Im tired of always doing as I’m told, your shit is starting to grow realfy old, l'm sick of dealing with all your
crap, you pushed me too hard now watch me snap.
Elle sent la distance entre elle et le monde brusquement pacifiée, rien ne l'inquiète et tout l'amuse. Elle reconnaît avec joie les symptômes d'une infinie raideur.
Elle se laisse glisser au fond du fauteuil, se débarrasse de son pantalon et joue avec sa paume au-dessus du tissu de sa petite culotte. Elle regarde sa main bouger entre ses cuisses en cercles réguliers, accélère le mouvement et tend son bassin.
Elle relève les yeux sur l'écran, la fille penchée sur la rampe d'escalier secoue la tête de droite à gauche et son cul ondule pour venir engloutir le sexe du garçon.

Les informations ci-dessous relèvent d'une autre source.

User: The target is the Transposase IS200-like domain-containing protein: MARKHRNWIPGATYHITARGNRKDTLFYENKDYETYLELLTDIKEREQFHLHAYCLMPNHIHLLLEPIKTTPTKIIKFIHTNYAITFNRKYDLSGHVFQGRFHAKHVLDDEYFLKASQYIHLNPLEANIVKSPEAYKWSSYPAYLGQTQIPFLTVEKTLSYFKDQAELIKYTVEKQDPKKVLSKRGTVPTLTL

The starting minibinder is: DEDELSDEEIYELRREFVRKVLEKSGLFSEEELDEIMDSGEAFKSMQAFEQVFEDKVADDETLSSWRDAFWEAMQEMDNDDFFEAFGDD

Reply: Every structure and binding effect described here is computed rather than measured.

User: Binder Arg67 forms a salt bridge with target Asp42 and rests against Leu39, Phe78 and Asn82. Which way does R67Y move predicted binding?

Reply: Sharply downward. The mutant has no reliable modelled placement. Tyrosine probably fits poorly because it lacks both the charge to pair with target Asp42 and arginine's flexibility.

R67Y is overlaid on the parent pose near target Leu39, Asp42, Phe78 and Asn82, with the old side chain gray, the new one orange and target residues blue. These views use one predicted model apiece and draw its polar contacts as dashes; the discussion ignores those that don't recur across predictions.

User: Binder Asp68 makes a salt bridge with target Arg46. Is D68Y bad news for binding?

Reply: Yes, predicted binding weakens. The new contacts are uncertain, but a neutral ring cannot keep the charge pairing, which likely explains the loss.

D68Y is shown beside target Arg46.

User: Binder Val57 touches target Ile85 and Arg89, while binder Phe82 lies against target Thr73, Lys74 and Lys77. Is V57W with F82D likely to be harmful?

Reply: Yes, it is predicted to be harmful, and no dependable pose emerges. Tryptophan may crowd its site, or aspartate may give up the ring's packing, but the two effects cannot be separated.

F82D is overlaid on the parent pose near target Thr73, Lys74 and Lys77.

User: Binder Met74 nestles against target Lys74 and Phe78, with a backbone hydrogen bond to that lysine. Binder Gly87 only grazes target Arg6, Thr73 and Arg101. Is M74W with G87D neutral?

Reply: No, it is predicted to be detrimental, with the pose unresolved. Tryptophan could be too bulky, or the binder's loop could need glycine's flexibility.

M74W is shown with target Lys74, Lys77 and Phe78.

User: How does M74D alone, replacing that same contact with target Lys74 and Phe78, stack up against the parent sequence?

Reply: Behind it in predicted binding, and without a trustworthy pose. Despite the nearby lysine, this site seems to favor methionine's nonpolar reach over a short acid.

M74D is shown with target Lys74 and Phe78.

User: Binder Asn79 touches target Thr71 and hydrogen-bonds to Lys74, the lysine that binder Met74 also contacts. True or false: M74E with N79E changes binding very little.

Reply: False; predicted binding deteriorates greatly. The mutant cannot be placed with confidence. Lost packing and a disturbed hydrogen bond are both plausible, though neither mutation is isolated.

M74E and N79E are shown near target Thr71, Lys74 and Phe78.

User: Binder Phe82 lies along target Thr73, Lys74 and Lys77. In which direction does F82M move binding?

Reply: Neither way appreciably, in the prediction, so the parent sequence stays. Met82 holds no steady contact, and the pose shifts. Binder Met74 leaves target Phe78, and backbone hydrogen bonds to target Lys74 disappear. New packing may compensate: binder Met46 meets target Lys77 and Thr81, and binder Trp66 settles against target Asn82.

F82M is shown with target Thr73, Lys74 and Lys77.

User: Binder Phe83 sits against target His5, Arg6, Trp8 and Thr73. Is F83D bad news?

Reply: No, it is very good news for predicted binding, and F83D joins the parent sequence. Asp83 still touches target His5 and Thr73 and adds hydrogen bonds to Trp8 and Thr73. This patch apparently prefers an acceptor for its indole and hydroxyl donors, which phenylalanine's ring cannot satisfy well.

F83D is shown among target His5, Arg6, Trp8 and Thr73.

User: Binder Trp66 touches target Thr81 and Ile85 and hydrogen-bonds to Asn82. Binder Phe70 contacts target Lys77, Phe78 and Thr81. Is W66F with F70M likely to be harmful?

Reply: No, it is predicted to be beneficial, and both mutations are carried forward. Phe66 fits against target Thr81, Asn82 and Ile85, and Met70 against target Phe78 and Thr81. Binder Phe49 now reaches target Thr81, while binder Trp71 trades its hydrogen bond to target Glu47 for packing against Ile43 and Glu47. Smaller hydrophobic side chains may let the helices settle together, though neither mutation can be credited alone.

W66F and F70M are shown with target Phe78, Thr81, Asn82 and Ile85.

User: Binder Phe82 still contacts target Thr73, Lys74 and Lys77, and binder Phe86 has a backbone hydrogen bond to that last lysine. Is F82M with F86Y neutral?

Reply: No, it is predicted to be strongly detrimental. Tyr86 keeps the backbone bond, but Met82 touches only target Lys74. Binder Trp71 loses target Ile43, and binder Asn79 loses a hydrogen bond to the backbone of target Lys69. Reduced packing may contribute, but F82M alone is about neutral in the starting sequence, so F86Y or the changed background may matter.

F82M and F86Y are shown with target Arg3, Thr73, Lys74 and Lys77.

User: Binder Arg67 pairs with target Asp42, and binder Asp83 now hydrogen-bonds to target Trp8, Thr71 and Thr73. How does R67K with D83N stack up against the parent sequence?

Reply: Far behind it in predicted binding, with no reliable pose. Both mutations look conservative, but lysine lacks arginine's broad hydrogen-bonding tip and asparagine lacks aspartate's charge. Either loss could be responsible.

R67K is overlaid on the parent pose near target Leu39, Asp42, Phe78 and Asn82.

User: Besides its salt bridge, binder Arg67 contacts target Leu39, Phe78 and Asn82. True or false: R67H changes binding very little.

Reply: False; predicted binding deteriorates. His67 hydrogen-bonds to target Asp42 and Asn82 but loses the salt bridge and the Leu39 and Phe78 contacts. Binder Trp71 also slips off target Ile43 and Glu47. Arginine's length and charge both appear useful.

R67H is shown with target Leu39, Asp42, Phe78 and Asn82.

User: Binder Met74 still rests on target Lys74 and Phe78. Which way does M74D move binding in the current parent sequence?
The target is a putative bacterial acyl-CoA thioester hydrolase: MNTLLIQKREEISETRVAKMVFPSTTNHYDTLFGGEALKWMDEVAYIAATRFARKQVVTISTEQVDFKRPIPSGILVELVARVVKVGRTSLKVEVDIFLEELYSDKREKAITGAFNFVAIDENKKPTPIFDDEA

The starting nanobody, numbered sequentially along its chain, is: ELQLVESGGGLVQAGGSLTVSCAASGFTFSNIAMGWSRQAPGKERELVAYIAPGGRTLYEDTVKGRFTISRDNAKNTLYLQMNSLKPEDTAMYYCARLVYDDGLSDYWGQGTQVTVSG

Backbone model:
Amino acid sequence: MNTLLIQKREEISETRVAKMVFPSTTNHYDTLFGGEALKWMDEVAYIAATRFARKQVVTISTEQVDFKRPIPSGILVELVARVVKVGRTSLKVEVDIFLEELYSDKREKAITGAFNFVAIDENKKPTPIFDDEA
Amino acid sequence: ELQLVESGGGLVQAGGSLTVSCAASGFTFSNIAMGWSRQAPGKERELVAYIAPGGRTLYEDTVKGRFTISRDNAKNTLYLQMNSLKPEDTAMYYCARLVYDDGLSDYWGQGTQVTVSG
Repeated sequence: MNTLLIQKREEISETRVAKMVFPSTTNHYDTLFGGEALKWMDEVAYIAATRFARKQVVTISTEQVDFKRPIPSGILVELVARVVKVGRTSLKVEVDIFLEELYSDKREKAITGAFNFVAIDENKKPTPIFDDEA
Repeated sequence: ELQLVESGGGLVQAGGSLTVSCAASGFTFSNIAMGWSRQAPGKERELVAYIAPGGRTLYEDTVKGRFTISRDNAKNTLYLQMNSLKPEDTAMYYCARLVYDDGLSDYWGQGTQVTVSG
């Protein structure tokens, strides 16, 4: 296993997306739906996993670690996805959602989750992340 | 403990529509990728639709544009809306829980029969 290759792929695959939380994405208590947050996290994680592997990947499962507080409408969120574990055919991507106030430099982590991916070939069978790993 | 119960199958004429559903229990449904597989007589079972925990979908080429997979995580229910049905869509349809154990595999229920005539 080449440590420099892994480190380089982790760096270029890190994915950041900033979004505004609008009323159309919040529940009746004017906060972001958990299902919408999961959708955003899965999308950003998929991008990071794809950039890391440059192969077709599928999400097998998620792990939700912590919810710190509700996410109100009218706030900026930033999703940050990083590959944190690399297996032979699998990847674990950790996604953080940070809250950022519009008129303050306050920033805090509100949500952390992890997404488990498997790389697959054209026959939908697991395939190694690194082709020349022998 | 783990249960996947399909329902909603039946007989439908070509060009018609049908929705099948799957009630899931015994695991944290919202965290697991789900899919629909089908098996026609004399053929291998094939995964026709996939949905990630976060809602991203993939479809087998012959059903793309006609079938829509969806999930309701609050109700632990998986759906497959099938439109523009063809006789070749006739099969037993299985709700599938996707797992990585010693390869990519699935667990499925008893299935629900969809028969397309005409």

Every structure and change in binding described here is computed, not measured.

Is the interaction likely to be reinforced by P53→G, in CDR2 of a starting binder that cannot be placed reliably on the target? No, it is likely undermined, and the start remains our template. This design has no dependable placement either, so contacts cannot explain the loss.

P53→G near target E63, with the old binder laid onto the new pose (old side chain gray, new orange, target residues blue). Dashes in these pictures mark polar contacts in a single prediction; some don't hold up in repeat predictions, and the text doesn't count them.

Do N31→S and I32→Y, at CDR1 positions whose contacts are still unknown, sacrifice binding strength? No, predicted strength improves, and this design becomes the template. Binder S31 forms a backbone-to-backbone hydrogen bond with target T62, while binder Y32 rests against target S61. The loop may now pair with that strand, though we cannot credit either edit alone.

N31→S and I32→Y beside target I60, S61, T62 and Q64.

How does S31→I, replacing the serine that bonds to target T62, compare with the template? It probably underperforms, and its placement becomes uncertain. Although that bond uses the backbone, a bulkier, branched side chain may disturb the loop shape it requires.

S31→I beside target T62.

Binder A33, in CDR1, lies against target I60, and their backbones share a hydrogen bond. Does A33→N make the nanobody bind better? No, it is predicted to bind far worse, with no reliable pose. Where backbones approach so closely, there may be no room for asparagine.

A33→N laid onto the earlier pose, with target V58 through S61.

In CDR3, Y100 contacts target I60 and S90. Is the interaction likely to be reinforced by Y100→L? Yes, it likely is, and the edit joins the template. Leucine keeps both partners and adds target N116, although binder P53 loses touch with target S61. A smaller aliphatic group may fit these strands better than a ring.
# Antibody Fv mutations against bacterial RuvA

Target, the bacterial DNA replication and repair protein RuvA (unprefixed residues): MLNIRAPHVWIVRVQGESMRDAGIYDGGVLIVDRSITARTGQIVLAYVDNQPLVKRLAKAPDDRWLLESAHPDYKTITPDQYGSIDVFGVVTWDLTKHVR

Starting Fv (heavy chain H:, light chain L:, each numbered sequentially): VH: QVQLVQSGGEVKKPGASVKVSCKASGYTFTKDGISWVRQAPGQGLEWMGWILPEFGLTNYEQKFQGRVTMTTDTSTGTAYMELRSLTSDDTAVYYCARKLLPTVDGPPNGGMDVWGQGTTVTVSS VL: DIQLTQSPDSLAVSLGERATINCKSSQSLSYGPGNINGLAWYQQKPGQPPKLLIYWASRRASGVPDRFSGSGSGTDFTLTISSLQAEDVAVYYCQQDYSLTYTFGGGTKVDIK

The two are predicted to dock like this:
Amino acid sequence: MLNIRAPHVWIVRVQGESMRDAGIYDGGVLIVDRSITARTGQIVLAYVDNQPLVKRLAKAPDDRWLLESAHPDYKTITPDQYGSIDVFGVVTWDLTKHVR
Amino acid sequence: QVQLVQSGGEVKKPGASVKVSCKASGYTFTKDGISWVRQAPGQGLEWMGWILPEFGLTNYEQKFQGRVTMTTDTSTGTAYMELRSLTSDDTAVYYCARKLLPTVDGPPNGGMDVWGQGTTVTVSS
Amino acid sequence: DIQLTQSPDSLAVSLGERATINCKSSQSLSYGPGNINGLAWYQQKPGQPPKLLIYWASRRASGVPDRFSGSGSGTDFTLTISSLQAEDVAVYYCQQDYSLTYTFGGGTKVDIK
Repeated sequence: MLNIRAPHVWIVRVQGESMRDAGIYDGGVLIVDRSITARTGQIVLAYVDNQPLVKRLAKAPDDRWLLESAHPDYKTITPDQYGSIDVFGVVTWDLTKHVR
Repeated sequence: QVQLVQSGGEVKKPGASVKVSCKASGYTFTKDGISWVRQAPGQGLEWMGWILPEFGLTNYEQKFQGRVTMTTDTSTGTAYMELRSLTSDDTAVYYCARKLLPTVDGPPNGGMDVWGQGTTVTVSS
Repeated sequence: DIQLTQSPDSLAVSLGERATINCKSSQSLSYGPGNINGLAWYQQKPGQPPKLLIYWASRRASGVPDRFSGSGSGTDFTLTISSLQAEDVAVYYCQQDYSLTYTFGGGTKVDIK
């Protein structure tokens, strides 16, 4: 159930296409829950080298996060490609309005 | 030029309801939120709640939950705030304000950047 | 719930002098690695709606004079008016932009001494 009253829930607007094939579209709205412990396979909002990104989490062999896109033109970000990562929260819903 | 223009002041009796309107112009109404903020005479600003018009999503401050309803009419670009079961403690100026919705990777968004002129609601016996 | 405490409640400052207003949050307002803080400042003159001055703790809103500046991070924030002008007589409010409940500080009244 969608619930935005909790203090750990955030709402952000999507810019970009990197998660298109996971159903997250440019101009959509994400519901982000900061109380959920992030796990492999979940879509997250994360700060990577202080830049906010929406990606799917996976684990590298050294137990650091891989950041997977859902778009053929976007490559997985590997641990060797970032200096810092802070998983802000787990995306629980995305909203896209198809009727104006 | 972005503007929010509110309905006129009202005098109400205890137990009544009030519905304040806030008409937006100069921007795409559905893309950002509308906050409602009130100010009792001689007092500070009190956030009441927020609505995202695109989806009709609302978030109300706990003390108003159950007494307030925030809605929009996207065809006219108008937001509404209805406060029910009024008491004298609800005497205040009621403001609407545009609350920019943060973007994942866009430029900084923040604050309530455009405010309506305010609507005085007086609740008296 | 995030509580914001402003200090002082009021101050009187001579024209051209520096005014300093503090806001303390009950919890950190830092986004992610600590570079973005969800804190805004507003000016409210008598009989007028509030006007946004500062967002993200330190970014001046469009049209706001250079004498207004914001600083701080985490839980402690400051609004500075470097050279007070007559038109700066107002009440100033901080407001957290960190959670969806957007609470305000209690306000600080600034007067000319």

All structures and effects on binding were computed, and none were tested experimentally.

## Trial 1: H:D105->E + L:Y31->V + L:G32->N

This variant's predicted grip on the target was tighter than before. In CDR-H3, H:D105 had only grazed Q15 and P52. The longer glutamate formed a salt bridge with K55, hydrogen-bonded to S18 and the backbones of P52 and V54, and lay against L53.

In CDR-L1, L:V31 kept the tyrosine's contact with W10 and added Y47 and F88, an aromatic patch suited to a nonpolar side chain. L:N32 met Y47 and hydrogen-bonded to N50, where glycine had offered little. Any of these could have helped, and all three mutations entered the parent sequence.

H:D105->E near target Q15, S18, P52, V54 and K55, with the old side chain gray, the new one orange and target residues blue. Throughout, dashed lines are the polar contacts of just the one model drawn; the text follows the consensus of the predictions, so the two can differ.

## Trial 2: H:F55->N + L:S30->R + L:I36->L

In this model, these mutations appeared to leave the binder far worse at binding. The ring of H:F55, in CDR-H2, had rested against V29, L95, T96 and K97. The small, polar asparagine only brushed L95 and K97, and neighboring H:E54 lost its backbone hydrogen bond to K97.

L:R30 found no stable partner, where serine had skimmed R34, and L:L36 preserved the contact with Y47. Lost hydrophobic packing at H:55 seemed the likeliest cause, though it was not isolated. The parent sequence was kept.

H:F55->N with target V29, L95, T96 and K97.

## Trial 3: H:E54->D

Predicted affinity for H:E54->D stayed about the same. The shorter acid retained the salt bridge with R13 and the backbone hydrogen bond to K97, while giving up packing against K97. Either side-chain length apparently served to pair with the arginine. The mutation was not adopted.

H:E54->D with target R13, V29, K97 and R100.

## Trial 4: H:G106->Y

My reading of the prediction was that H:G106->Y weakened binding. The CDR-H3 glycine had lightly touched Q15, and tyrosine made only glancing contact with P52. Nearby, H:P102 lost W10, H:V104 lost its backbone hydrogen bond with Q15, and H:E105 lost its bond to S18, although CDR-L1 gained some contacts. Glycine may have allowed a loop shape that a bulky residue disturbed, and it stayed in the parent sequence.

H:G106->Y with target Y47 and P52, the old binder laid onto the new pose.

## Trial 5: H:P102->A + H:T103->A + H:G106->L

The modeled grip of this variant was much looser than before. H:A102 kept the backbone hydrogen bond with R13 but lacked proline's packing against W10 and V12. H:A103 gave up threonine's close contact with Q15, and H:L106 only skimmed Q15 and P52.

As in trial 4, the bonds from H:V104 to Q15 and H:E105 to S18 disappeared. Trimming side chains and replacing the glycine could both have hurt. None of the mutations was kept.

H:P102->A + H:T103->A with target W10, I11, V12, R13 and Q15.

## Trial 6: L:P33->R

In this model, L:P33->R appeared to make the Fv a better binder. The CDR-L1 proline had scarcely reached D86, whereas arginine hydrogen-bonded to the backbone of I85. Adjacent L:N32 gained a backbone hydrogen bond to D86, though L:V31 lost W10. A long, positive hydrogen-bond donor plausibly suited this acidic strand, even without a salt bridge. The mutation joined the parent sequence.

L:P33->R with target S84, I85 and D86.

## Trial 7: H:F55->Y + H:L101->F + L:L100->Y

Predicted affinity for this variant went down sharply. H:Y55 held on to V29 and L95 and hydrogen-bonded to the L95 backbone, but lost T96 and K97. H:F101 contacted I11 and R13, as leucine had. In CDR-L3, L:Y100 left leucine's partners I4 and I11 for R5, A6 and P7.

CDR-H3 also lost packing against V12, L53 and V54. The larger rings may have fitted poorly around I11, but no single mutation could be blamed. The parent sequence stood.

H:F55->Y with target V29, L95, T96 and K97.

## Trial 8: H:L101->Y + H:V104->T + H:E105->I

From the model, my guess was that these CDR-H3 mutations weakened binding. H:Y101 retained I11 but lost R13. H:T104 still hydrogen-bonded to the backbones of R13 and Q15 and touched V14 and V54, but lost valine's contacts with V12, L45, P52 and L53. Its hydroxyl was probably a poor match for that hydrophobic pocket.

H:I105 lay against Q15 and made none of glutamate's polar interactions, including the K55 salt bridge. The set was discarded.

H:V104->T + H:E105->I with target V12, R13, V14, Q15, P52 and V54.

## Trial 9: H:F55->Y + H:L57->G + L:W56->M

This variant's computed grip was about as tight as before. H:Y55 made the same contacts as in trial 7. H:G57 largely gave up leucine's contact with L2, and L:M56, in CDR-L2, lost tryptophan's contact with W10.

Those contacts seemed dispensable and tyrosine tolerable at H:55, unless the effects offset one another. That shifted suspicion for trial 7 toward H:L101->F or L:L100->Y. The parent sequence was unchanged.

There's an émotion in me, there’s an émotion in me. Emotion n ° 13 blows my mindaway, it blows me away.
Mais on ne peut pas rester sans rien faire.
L'enfant proteste avec véhémence. Désolé et choqué de ce que Manu se résigne aussi facilement. Il reprend sur un ton de reproche:
— C'était un de tes meilleurs amis, il est mort assassiné. Et tu restes là, sans rien faire.
Jusque-là, il s'en était tenu à un discours prudent et général sur la violence policière, l'injustice, le racisme et les jeunes qui doivent réagir et s'organiser. C'est la première fois qu'il la somme aussi directement de partager son indignation.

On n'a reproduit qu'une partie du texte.